İnsan geçirgen bir varlık. Tıpkı sünger gibi, dokunduğu her şeyden bir iz alıyor.
Çevresiyle, dostlarıyla, oturduğu sofrayla şekilleniyor.
Yani toprağa hangi tohum düşerse, orada o yeşeriyor.
Biz de hangi ortama düşersek, oranın kokusunu taşıyoruz.
Son dönemlerde iki farklı arkadaş grubunu gözlemleme fırsatım oldu.
Bir taraf, rekabetin ve kıyasın hüküm sürdüğü bir grup. Başarı, kendi değerini bulmak değil, başkasını geçmekle ölçülüyor. Bana her defa Nietzsche’nin sözünü hatırlatıyor “İnsan çoğu kez kendi gölgesinin uzunluğuna bakarak büyüklüğünü zanneder.” O sofrada uzun süre kaldığında insan farkında olmadan gölgelere takılıp ışığını kaybediyor.
Diğer grupsa bambaşka…
Onlarda destek var, samimiyet var. Birinin sevinci diğerine yük değil, ilham oluyor.
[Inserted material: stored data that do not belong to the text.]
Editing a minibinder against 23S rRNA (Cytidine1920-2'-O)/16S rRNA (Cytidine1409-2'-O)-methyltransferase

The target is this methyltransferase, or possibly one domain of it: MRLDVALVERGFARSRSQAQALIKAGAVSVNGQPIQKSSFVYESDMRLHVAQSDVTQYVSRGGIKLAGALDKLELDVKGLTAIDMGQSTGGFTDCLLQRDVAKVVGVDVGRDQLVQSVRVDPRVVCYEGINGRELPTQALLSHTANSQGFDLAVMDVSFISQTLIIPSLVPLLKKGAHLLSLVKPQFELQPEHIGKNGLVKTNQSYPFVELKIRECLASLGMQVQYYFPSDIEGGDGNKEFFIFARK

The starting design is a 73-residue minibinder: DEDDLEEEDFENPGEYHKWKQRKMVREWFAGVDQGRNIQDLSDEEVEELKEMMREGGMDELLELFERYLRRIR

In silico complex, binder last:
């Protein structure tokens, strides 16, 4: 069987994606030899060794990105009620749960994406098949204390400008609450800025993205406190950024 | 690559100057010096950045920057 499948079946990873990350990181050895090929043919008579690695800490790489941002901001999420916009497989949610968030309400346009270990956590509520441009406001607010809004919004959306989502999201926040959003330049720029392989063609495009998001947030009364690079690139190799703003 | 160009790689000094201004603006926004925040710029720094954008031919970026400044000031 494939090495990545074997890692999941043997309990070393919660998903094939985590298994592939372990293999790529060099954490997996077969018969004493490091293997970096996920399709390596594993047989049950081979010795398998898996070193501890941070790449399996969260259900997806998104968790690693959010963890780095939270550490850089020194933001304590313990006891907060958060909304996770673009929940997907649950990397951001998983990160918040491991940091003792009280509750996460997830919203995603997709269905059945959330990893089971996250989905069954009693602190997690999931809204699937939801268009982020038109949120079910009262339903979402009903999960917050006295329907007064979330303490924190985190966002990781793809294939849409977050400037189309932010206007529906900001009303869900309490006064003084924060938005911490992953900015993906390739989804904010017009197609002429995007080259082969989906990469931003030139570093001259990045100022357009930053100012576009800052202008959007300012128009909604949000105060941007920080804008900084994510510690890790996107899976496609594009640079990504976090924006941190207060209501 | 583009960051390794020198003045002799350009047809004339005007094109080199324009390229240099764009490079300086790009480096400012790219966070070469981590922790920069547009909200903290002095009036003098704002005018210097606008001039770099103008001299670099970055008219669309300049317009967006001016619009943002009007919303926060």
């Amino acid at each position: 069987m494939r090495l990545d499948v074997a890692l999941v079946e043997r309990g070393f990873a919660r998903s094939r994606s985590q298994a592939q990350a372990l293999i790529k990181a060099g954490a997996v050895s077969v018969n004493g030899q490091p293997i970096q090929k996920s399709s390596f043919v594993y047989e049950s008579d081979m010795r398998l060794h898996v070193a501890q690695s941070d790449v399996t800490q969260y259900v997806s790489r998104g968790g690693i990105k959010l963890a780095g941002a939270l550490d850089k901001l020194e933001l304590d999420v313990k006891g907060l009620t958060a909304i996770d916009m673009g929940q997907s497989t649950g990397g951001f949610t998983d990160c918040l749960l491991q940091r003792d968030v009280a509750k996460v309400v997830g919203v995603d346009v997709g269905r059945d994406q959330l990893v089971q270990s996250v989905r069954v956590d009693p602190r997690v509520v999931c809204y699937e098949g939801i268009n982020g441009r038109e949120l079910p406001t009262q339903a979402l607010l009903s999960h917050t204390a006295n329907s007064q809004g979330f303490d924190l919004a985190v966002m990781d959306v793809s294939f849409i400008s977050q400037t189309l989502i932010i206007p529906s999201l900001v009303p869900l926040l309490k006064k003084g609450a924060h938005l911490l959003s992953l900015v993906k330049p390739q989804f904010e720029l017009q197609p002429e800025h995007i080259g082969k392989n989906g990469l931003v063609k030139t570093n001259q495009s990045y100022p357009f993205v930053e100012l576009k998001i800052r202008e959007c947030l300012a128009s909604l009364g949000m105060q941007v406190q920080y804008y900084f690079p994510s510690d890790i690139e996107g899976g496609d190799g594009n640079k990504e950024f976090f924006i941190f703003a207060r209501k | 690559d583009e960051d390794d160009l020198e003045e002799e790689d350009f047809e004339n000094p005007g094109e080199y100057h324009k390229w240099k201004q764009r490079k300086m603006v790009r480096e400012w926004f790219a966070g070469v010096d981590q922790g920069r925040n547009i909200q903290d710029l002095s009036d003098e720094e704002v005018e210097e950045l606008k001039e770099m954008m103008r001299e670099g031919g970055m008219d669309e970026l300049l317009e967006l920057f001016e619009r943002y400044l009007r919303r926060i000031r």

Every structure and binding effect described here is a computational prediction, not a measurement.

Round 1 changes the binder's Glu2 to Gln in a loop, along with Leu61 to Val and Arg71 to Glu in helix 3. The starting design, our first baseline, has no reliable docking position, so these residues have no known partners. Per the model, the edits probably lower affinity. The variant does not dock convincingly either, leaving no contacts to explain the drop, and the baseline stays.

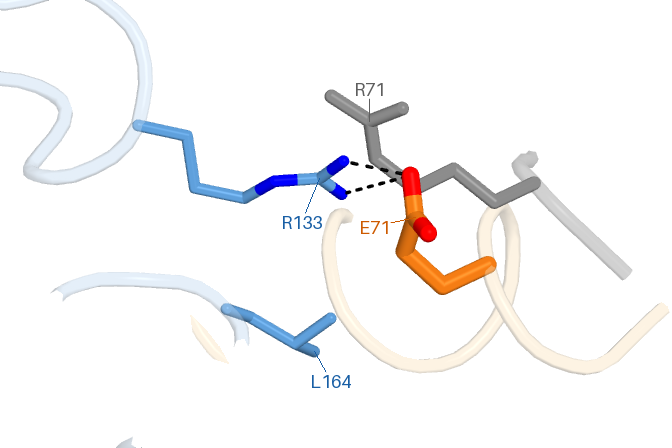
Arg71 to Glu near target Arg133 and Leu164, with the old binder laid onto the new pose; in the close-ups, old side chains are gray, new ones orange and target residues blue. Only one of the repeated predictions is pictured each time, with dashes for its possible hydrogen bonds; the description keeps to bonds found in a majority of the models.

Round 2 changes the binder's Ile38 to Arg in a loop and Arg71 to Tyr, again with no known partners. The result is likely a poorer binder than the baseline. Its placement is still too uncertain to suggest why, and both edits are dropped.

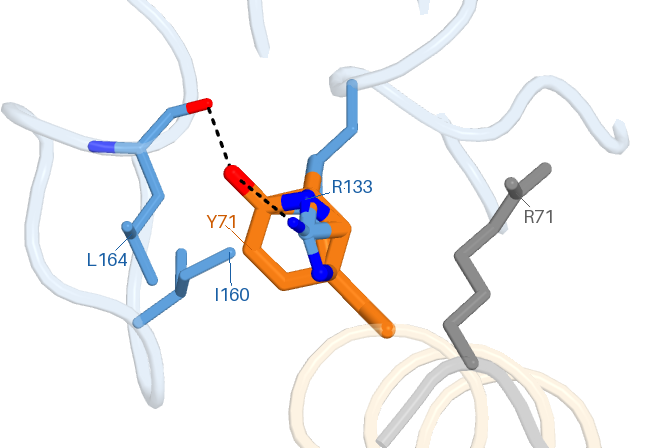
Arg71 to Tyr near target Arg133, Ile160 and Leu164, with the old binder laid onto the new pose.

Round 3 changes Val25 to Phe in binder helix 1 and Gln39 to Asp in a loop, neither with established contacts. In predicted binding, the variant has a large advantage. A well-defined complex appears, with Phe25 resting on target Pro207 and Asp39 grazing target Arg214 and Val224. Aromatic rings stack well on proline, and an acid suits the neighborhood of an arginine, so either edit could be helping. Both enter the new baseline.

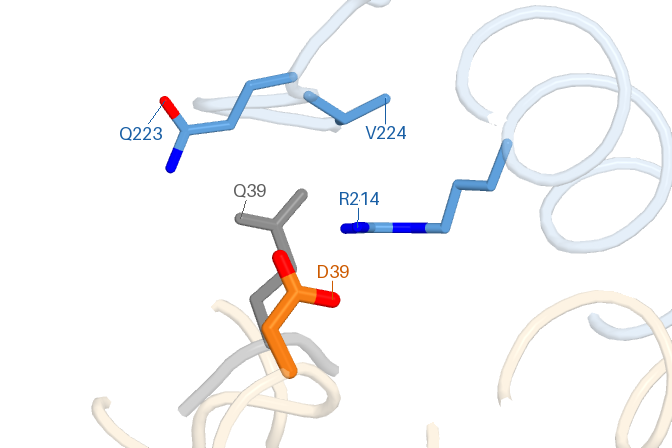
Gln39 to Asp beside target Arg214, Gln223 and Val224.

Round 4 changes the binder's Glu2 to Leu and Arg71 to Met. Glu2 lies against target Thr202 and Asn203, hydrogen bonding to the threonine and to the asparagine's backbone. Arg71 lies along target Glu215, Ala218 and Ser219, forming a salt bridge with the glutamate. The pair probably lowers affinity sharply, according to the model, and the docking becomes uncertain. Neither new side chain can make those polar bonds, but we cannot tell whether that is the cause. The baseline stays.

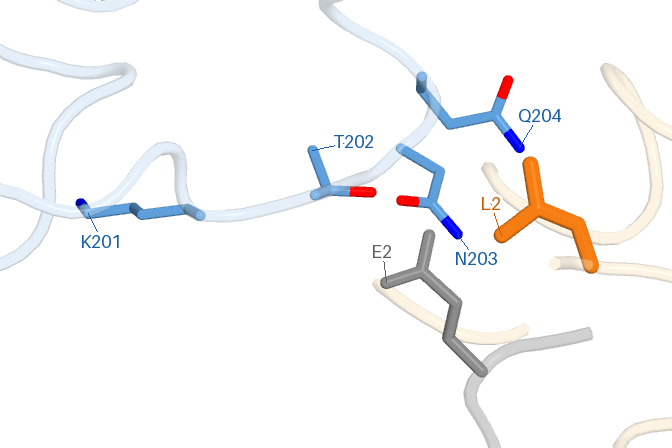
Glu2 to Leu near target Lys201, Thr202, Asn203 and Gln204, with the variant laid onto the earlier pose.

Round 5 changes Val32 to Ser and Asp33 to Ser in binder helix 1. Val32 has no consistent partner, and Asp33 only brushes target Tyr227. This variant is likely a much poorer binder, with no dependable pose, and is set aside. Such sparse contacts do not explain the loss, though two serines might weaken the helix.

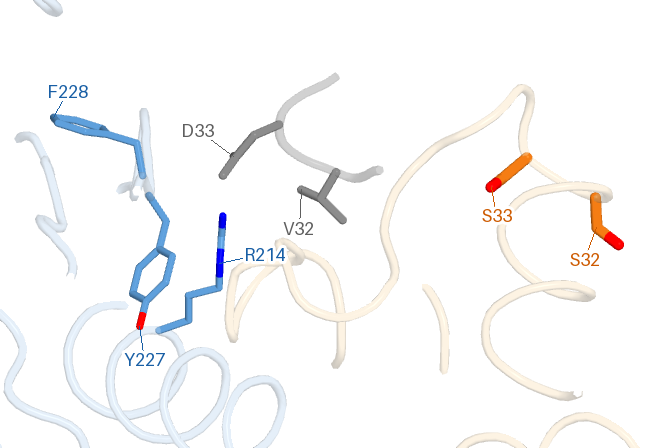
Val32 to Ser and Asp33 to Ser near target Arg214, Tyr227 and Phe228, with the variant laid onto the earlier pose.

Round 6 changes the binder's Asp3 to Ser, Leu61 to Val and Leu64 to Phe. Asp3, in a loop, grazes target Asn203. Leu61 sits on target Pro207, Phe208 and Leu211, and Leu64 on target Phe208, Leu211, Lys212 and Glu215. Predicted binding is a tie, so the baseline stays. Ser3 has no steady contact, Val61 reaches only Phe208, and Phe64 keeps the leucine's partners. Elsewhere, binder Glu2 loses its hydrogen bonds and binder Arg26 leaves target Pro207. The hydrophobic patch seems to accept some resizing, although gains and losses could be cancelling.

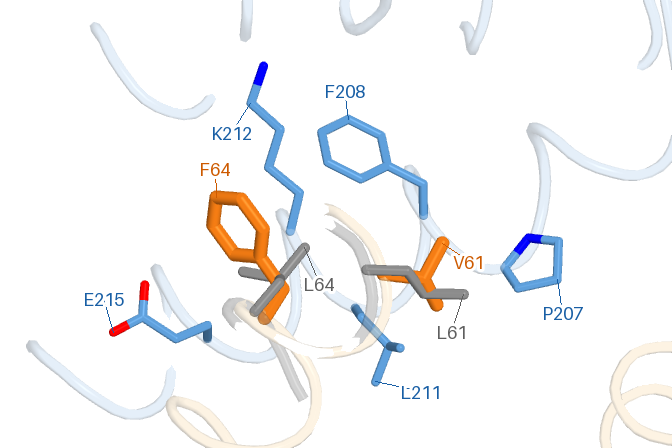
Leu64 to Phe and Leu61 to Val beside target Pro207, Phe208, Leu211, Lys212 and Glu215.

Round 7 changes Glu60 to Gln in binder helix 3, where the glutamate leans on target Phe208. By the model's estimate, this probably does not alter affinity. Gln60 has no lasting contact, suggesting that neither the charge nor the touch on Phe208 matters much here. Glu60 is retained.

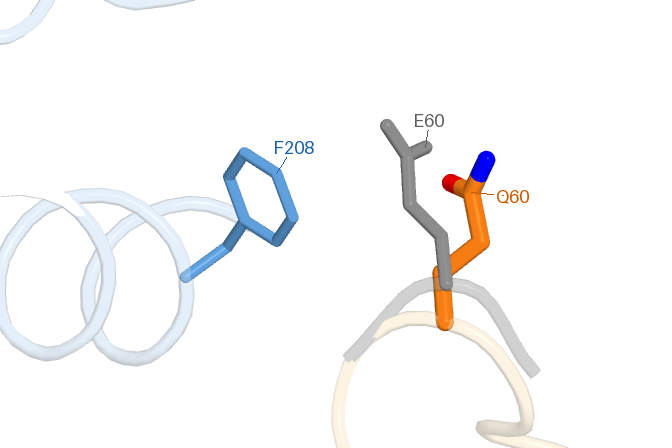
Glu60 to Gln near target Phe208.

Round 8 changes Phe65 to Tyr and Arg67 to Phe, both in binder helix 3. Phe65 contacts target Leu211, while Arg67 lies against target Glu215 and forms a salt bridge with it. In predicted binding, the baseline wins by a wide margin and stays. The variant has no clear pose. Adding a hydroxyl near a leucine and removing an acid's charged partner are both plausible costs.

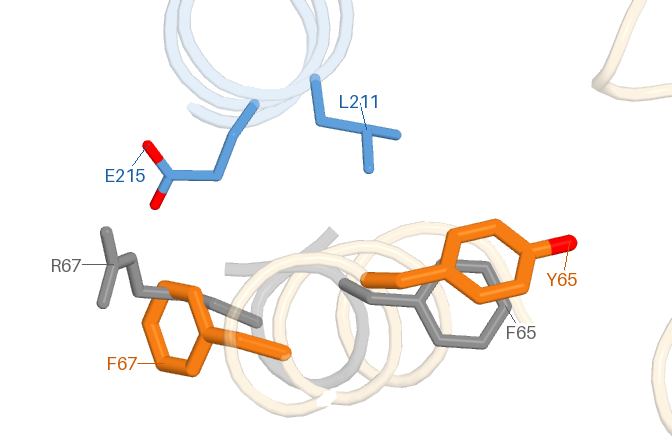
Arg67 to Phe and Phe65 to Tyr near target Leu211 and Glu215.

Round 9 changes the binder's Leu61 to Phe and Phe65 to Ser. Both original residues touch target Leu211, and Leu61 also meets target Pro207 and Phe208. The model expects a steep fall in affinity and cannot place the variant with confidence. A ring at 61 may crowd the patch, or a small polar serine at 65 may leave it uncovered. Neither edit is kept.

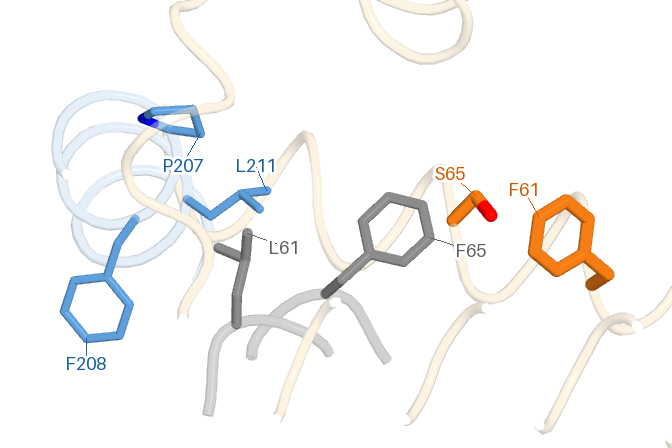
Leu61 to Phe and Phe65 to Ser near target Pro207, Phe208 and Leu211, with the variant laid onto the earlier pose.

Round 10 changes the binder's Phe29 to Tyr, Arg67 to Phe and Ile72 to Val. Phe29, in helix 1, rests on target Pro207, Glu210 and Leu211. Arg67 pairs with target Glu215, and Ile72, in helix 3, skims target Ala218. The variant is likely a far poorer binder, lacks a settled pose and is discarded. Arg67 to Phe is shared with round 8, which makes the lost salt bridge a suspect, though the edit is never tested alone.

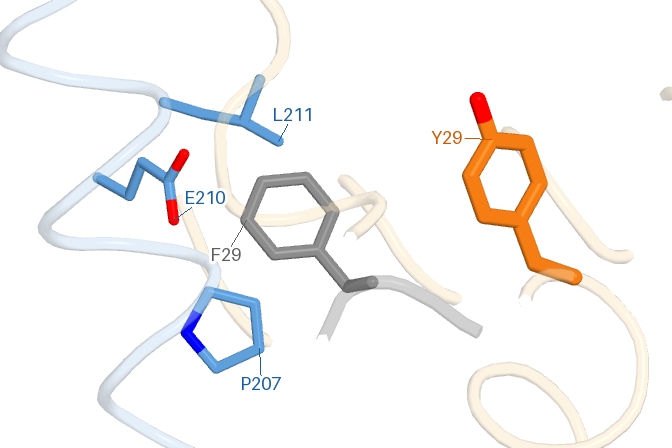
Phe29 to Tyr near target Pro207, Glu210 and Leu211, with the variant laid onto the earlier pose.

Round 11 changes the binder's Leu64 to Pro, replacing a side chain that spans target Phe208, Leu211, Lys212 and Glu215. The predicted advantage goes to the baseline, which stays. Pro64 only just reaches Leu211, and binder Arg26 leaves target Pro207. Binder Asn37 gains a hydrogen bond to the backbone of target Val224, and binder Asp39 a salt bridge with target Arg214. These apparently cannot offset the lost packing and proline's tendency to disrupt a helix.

Mumlar yan yana duruyor ama birbirini söndürmüyor; tam tersine odanın aydınlığını artırıyor. İnsan, insanın ilacı oluyor.
O sofrada insan gerçekten şifa buluyor.
Demem o ki;
İnsan ne yerse onun kokusunu taşıyor. Hasetle beslenen bir çevredeysen, sen de bir süre sonra o kokuya bulanıyorsun. Samimiyet ve destekle beslenen bir sofradaysan, senin de kokun ferah, ışığın berrak oluyor.
Aslında mesele tam olarak şu;
Çevre, sadece vakit geçirilen insanlar değildir; karakterin görünmez mimarıdır.
Ve günün sonunda insan şu soruyla baş başa kalıyor;
Ben hangi sofrada oturuyorum?
Hangi kokuyla dolaşmayı seçiyorum?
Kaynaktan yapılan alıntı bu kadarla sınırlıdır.